The authors make only passing mention of finance, debt and money systems, and are aware that more needs to be done in this realm.
Regarding metaphors and examples of what life could be like in a post-growth economy, it would be useful also to try to imagine other ways to create in the first place the things that we need. For example, for mobility, we should be imagining scenarios where public transport is so affordable and attractive that people would think one was crazy to use a car and therefore car use is rarely or never a desirable option.
The authors also point out that demand for public services such as medical and health care is often accentuated or even created by policies pursued in the name of growth. It’s often said that we need growth to help people with Type 2 Diabetes, for example, but growth-related lifestyles and inequality are implicated in the onset of this illness.
Trebeck and Williams also say that ‘declining to articulate a comprehensive alternative is actually quite important, because it rejects the idea of grand, top-down visions’ executed by a few smart people at the top (p77).

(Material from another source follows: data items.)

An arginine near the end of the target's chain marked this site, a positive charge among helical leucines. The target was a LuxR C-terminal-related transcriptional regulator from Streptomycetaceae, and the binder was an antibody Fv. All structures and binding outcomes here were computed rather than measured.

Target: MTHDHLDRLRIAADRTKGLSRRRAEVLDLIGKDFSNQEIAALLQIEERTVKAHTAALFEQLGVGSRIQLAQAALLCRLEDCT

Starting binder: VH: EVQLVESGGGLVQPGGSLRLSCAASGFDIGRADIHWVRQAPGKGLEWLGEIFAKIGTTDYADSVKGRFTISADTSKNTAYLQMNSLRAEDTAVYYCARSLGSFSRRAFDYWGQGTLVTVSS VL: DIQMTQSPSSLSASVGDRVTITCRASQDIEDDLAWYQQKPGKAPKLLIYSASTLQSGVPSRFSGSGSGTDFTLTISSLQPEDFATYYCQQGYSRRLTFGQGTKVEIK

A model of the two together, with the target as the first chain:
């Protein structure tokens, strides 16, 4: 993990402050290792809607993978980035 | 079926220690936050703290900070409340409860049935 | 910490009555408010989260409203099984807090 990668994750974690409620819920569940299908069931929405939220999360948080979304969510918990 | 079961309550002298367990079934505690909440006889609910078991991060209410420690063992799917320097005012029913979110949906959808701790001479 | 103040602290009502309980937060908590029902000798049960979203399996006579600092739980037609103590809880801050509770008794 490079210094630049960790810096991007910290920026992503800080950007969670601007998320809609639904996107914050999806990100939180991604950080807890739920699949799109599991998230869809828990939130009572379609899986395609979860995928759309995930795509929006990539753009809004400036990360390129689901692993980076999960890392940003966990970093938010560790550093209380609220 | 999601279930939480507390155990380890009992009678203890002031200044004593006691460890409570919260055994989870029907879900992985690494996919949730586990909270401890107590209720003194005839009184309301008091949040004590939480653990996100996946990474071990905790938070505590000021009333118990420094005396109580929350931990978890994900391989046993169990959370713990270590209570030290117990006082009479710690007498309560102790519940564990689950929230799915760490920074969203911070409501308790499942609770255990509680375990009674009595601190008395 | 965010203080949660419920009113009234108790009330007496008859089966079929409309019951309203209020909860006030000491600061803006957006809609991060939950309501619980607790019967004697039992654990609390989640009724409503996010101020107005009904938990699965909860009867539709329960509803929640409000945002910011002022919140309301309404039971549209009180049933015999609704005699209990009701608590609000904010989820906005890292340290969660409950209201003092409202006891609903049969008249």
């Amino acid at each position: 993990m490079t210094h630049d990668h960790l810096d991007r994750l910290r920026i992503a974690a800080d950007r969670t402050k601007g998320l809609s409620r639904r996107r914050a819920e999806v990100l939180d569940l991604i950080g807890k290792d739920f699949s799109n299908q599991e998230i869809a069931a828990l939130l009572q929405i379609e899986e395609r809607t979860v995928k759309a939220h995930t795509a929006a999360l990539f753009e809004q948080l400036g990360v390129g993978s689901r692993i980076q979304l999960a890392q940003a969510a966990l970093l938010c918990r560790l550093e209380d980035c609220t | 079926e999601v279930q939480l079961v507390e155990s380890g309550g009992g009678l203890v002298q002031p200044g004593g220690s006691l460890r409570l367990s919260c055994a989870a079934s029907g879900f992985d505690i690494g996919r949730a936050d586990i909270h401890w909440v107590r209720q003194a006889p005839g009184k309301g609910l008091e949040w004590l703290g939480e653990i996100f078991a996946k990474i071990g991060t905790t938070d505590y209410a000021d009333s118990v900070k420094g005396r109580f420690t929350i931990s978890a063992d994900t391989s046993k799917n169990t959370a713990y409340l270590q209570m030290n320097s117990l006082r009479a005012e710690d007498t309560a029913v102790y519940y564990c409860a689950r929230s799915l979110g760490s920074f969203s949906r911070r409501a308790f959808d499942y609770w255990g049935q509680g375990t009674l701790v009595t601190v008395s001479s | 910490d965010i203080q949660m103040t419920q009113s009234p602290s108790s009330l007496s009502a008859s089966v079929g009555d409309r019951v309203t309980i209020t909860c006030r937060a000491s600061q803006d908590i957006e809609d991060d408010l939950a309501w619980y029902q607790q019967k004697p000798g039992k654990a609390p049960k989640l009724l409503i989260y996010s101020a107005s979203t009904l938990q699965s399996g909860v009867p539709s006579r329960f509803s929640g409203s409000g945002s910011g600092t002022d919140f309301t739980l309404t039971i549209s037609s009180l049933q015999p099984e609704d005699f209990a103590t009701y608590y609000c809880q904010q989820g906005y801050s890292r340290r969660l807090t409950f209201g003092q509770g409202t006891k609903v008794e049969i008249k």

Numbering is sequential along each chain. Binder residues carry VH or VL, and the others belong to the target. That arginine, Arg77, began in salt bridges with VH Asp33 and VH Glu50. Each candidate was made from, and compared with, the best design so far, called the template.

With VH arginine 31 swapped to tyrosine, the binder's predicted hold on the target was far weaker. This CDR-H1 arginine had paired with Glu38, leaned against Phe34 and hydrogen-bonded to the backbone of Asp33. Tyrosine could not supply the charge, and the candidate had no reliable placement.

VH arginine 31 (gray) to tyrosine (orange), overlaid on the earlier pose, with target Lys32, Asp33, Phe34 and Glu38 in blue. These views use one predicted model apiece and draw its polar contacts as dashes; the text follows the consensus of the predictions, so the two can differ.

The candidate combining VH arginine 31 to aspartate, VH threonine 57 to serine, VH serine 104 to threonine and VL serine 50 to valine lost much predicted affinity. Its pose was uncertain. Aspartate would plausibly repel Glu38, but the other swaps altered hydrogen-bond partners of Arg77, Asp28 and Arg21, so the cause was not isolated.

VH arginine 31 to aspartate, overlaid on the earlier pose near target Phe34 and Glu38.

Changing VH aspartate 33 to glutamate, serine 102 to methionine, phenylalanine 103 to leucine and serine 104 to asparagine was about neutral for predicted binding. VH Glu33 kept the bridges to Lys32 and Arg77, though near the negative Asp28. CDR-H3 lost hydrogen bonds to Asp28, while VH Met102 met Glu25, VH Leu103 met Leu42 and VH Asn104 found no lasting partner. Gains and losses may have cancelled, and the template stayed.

They don’t mention it, but we need to beware of the possibilities of authoritarianism, even of eco-fascism, and we need to constantly work at making all of our institutions participative and to deepen the democratic processes we use. It is more, to my mind, a matter of the keystone attitudes and policies being in place, which will facilitate maximum creativity, imagination and diversity of outcomes.
A gateway book
This is a gateway book that looks at policies and systems focussed on sharing and degrowth, with the aim of wellbeing for all. They give numerous examples of pioneering movements, companies and some governments that are trying to do just that: on small and big scales.
I found many of the ideas and possibilities that I and other Feasta members have worked and longed for over a couple of decades represented here. Land value taxes and commons approaches to resource management (especially treating the atmosphere as a commons) are all recommended. A basic income, which I consider crucial, is not mentioned. But Trebeck and Williams do recommend that governments investigate a ‘participants’ income, which would simplify benefits systems, reward unpaid work, reduce inequality and facilitate volunteering’ (p209).

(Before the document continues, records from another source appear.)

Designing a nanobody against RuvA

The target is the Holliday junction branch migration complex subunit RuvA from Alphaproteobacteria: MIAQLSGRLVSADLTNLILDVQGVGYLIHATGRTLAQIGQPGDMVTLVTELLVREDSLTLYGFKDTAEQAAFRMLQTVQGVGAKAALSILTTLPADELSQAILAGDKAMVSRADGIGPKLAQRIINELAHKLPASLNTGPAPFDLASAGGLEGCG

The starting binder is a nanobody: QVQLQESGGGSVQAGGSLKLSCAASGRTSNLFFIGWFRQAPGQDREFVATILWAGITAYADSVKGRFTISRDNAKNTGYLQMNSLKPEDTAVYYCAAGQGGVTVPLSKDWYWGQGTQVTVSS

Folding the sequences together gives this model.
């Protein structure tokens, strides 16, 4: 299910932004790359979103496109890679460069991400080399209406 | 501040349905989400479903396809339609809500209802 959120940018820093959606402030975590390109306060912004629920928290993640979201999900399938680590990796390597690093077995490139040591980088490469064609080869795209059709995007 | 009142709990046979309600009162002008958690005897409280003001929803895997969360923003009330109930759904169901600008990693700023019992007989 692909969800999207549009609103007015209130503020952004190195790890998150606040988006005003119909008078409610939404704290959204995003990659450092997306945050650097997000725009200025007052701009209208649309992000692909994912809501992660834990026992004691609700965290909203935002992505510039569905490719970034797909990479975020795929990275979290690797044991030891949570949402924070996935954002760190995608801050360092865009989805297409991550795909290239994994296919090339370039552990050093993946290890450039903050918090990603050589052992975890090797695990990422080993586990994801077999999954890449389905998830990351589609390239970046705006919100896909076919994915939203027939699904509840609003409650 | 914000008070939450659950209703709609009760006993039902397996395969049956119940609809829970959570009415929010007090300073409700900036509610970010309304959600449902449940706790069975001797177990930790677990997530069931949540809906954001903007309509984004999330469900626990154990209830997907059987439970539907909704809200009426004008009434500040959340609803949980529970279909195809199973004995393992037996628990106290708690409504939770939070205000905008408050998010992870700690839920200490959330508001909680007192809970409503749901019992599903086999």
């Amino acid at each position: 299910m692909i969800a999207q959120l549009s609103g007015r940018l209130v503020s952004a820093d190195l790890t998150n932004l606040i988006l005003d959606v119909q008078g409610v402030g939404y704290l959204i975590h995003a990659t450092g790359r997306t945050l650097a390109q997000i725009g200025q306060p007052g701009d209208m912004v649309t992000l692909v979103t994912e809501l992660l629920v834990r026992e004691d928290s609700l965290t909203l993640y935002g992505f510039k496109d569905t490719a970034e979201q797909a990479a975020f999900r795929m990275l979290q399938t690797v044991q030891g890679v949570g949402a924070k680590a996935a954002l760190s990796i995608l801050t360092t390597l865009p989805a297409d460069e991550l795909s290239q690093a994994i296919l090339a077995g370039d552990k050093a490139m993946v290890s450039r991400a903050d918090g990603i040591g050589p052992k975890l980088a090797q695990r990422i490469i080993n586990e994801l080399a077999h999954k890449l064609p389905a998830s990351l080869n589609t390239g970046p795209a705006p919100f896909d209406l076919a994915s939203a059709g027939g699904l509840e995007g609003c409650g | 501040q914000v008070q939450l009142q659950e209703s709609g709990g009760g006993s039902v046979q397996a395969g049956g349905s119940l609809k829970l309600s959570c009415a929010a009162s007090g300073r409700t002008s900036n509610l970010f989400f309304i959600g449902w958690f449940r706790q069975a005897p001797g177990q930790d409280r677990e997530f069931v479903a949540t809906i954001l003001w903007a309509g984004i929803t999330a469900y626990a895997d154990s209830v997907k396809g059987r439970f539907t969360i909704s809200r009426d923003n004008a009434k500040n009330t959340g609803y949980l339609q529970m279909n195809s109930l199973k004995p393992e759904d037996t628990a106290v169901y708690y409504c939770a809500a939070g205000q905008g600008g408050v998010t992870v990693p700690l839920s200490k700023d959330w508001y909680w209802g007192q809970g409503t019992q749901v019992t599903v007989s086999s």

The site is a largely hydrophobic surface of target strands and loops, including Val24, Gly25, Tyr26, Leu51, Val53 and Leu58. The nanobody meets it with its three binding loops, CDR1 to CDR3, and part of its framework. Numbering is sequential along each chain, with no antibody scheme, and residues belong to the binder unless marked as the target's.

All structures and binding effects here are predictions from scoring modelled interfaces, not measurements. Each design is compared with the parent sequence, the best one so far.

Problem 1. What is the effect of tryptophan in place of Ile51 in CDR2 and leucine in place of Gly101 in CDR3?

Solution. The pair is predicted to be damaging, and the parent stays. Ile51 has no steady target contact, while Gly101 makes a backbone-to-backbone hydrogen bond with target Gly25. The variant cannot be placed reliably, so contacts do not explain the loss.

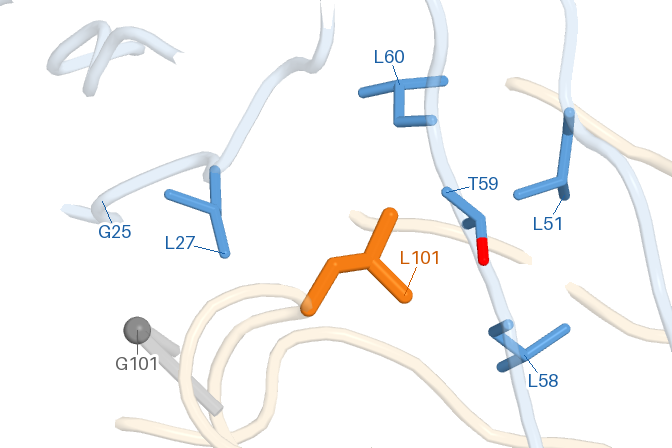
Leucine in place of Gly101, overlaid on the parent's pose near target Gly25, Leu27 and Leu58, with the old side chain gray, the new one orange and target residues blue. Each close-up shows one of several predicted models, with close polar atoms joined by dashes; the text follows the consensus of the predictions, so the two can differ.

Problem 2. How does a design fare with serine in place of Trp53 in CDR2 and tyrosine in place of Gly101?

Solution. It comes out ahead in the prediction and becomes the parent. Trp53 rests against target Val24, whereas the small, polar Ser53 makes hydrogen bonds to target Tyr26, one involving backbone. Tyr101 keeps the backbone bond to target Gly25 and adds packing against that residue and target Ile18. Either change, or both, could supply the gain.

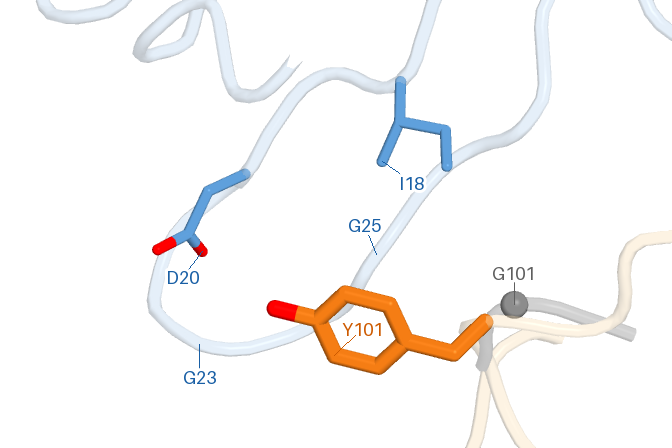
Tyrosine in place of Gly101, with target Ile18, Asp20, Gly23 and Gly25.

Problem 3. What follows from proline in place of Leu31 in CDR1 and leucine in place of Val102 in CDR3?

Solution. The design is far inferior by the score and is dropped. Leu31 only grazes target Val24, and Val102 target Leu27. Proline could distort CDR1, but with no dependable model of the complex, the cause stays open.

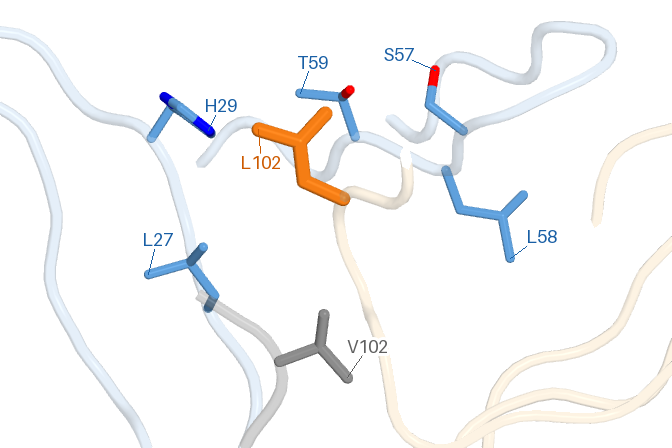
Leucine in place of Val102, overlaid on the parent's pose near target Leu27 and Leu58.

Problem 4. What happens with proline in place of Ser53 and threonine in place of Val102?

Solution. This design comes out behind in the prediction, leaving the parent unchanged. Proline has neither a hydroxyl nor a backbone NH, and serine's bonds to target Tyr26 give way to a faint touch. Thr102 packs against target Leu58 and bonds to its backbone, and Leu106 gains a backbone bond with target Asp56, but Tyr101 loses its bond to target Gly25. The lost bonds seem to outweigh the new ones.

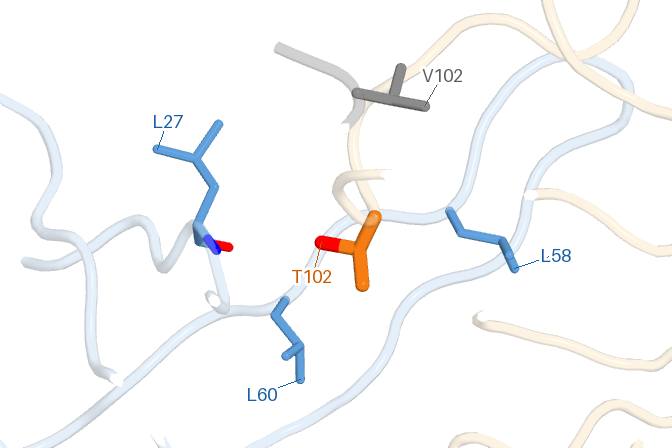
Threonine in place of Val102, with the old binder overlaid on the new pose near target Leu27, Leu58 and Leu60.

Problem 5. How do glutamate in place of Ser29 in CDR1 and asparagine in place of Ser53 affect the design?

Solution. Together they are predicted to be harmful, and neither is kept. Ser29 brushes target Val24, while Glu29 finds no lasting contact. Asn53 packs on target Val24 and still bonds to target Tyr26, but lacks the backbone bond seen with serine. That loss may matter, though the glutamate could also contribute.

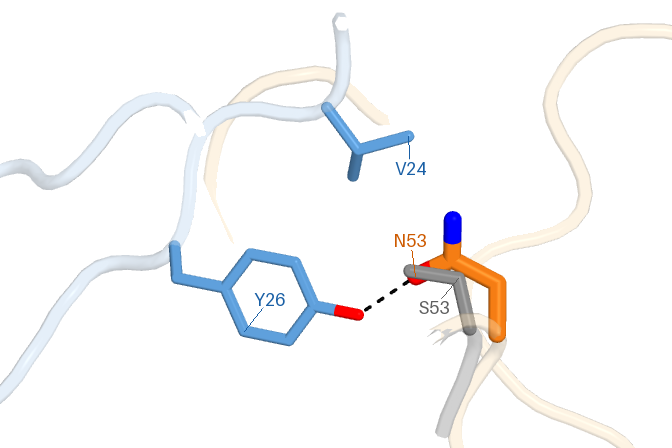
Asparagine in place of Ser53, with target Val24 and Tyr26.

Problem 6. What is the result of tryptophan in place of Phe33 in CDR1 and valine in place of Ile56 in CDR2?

Given this, naturally I liked the book and would recommend it as a clear and accessible introduction to the issues and responses. It would be interesting to see the responses of people who have not thought about these issues until recently, as well as the responses of those who are still promoting aggregate economic growth as the way forward.
The authors make the point, however, that more is needed than movements and companies modelling good practice.
Politicians of all hues need to take this knowledge seriously and make economic decisions based on it. They need to go beyond the rhetoric of green growth to a genuine understanding of post-growth and steady state. Could this book go beyond the marginalised community of those who currently promote sufficiency and related systems? The clarity and verve of the writing suggest that it could assist citizen-leaders of the great middle ground as they put pressure on high-level decision-makers to also exercise their imaginations and to change the rules we live by.
Jeremy Williams writes a very good blog at https://earthbound.report/.
Note: Feasta is a forum for exchanging ideas. By posting on its site Feasta agrees that the ideas expressed by authors are worthy of consideration. However, there is no one ‘Feasta line’. The views of the article do not necessarily represent the views of all Feasta members.
Anne B. Ryan is a coordinator of Basic Income Ireland and a former chairperson of the Feasta board of directors.